A privatização da CSN em 1993 foi um desastre para os trabalhadores e contou com o apoio direto da Força Sindical, que dirigiu o sindicato na década de 1990 até 2006, quando foi varrida da entidade. O processo desempregou 25 mil trabalhadores, aumentou a jornada e terceirizou diversos setores. Os salários foram reduzidos em mais de 50%.

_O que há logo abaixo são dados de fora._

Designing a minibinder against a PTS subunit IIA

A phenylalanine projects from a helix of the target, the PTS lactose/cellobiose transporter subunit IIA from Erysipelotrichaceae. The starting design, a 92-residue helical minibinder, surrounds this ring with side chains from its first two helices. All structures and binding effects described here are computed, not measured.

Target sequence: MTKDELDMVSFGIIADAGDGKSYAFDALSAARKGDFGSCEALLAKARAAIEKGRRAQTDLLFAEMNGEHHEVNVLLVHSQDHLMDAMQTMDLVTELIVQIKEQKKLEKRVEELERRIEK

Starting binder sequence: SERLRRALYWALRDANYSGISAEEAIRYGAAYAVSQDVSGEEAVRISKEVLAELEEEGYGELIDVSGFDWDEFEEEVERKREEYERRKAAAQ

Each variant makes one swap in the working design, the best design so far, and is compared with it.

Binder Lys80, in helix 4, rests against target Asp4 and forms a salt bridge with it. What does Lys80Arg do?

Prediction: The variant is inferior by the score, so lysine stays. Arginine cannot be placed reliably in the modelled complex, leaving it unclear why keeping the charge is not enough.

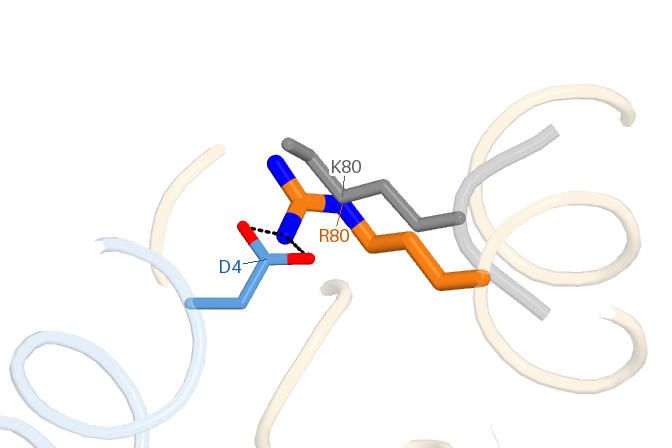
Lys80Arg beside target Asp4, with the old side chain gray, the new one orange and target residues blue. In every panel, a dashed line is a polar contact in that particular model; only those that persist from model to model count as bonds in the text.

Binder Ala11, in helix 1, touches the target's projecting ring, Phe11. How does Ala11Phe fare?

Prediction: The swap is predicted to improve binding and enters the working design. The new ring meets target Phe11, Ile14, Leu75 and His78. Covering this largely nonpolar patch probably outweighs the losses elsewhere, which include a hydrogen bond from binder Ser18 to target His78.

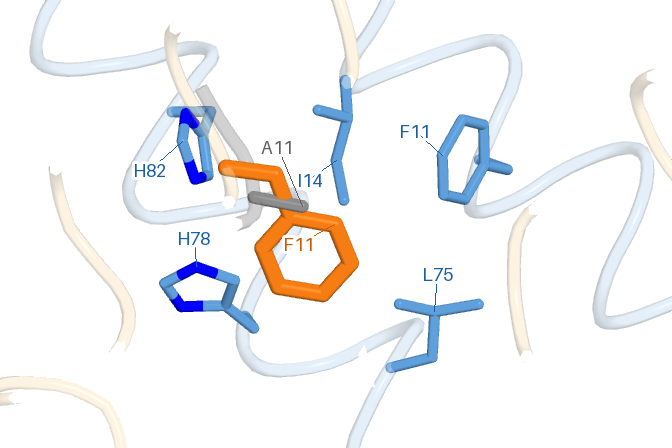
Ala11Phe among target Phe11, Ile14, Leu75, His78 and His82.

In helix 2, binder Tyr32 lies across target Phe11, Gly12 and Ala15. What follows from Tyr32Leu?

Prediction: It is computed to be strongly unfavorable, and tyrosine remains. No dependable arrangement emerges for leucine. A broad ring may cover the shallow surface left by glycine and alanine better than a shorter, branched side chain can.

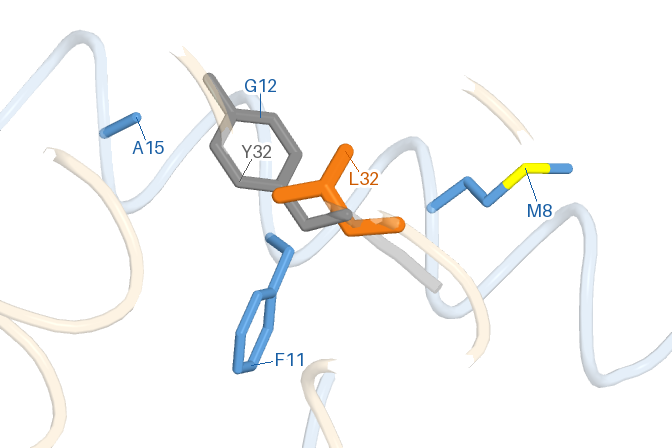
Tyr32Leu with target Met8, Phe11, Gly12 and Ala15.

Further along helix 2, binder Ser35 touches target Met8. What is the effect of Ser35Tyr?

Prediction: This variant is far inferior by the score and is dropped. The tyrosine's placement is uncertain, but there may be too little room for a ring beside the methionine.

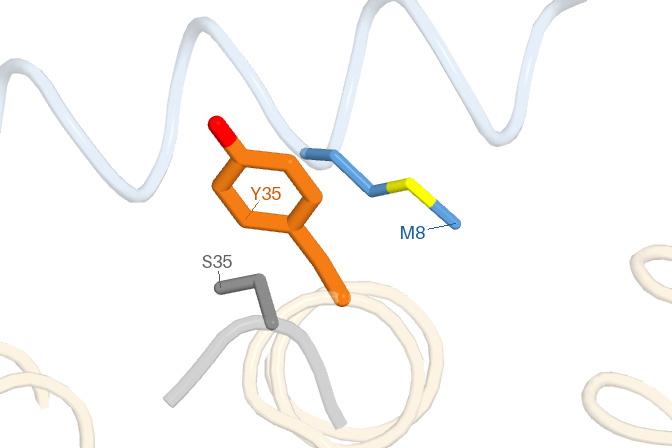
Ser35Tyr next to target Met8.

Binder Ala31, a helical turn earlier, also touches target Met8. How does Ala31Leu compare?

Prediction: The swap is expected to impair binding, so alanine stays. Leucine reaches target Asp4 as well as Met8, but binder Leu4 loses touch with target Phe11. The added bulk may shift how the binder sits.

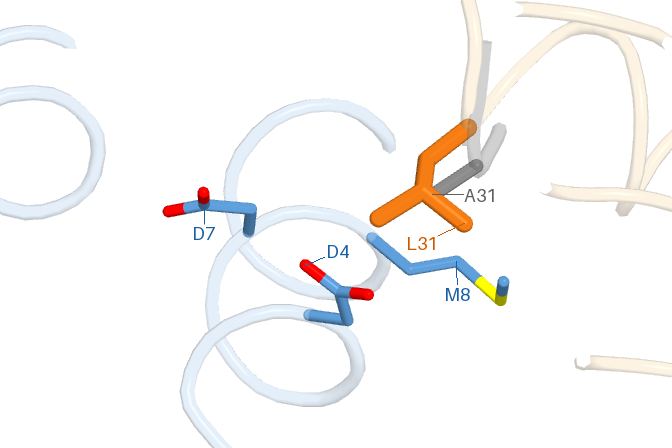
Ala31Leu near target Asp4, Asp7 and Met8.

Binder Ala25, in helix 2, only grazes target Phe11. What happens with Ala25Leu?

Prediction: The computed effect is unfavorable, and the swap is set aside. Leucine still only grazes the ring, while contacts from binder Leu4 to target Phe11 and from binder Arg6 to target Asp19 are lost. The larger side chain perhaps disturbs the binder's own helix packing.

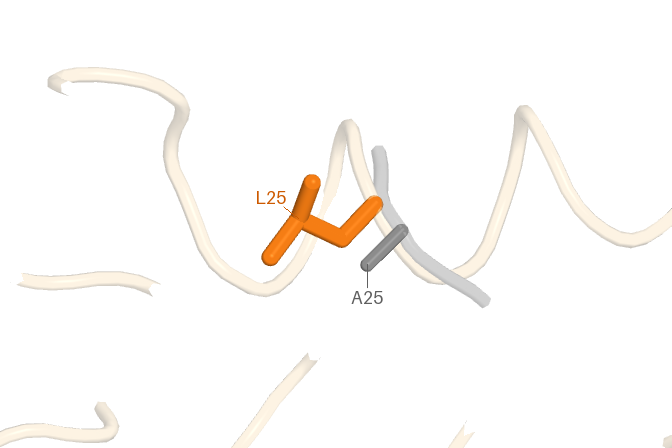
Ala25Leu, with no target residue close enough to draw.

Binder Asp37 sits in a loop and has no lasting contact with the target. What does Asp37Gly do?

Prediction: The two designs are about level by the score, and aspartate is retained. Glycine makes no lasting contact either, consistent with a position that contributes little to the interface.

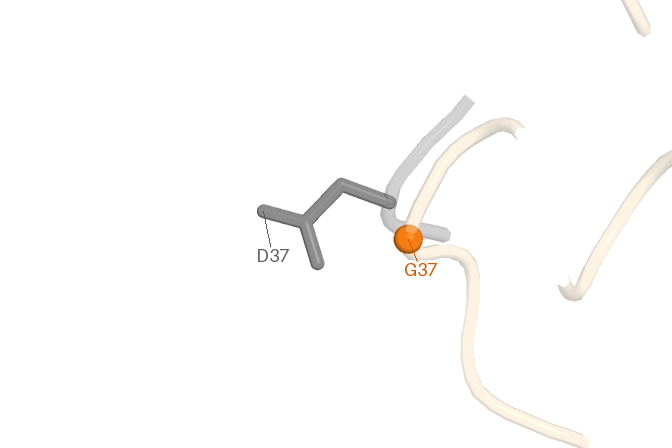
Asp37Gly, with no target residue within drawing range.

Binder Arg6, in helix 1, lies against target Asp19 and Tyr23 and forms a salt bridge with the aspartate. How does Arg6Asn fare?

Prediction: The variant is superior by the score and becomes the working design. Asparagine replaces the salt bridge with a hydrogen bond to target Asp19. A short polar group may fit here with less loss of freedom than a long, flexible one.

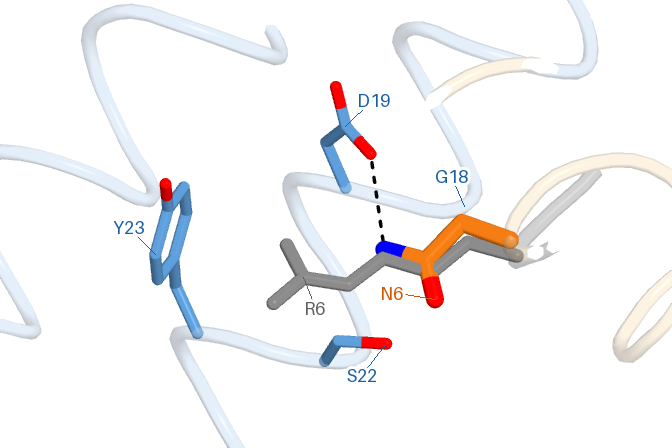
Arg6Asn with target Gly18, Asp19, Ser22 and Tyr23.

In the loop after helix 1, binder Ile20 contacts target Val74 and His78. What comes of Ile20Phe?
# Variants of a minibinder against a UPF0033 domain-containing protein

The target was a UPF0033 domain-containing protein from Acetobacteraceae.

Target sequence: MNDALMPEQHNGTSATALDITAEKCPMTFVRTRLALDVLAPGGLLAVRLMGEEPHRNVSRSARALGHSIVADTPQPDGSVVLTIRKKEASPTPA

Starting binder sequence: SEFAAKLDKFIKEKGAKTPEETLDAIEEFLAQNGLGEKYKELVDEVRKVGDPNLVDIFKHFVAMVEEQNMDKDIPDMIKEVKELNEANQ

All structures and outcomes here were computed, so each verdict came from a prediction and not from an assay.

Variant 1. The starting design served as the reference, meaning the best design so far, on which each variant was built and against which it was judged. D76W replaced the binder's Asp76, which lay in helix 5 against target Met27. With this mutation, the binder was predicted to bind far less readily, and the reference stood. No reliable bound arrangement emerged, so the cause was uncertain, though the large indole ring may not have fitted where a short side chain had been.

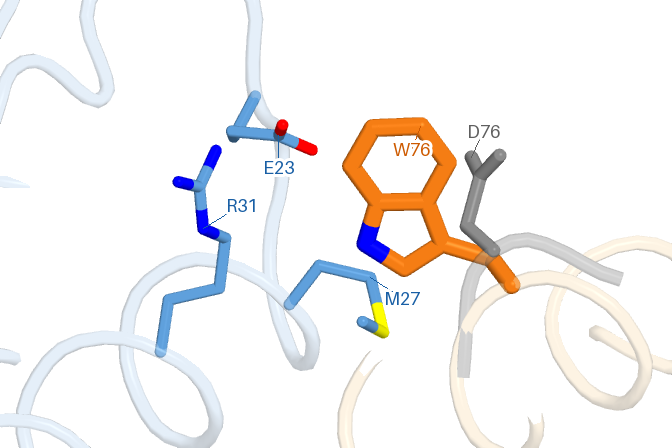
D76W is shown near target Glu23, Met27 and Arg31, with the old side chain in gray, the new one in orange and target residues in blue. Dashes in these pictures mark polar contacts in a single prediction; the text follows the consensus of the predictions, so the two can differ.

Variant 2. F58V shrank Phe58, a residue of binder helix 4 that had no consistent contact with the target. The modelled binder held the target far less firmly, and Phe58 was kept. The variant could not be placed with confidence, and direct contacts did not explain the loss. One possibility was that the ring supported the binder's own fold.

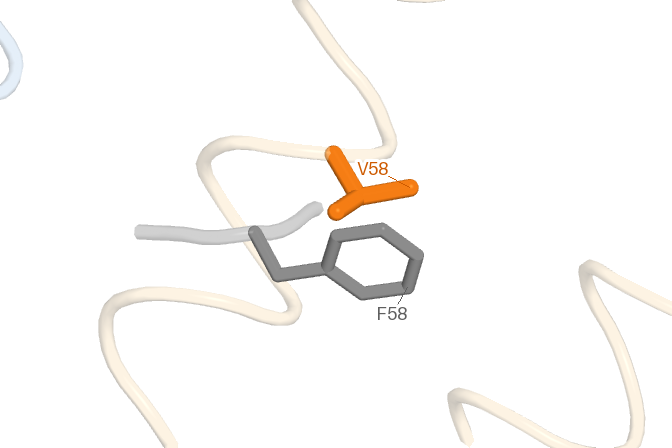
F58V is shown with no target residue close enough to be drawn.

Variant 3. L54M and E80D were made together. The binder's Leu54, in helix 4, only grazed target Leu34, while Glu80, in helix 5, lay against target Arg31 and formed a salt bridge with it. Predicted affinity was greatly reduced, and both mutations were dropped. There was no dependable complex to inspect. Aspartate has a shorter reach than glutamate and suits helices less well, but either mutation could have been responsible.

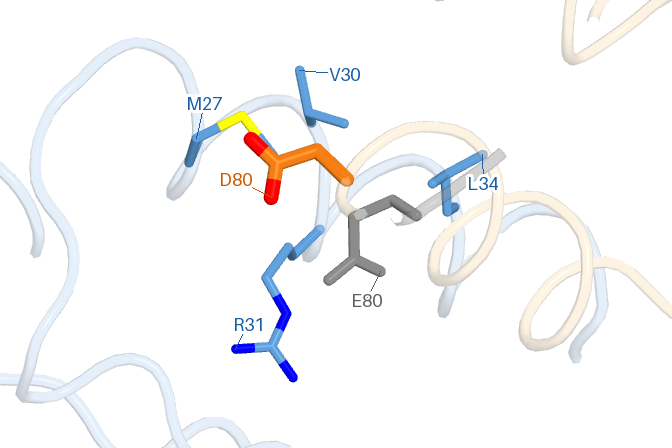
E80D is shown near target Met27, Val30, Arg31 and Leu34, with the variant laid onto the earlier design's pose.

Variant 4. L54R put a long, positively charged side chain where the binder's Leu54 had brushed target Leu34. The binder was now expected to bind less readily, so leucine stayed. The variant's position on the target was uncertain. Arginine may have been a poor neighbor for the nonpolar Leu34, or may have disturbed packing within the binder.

Terceirizados continuam parados
Mas os ganhos obtidos pelos metalúrgicos na recente greve não chegaram ao restante das contratadas, o que levou à continuidade do movimento. Os trabalhadores das empreiteiras foram, desde o início, a vanguarda da greve, paralisando suas atividades dois dias antes dos metalúrgicos da CSN. A unidade dos trabalhadores da CSN e a posição firme do sindicato, de apoio às reivindicações dos terceirizados, são fundamentais para concluir uma greve vitoriosa.

Vitória poderia ser maior
Os metalúrgicos da CSN e das empreiteiras demonstraram, desde o início do movimento, disposição para construir a greve de imediato. As assembléias reuniam de 7 a 9 mil operários com esse sentimento. Mas o PCdoB, que tem a maioria da direção do sindicato, tinha outra tática: negociar a qualquer custo uma proposta aceitável.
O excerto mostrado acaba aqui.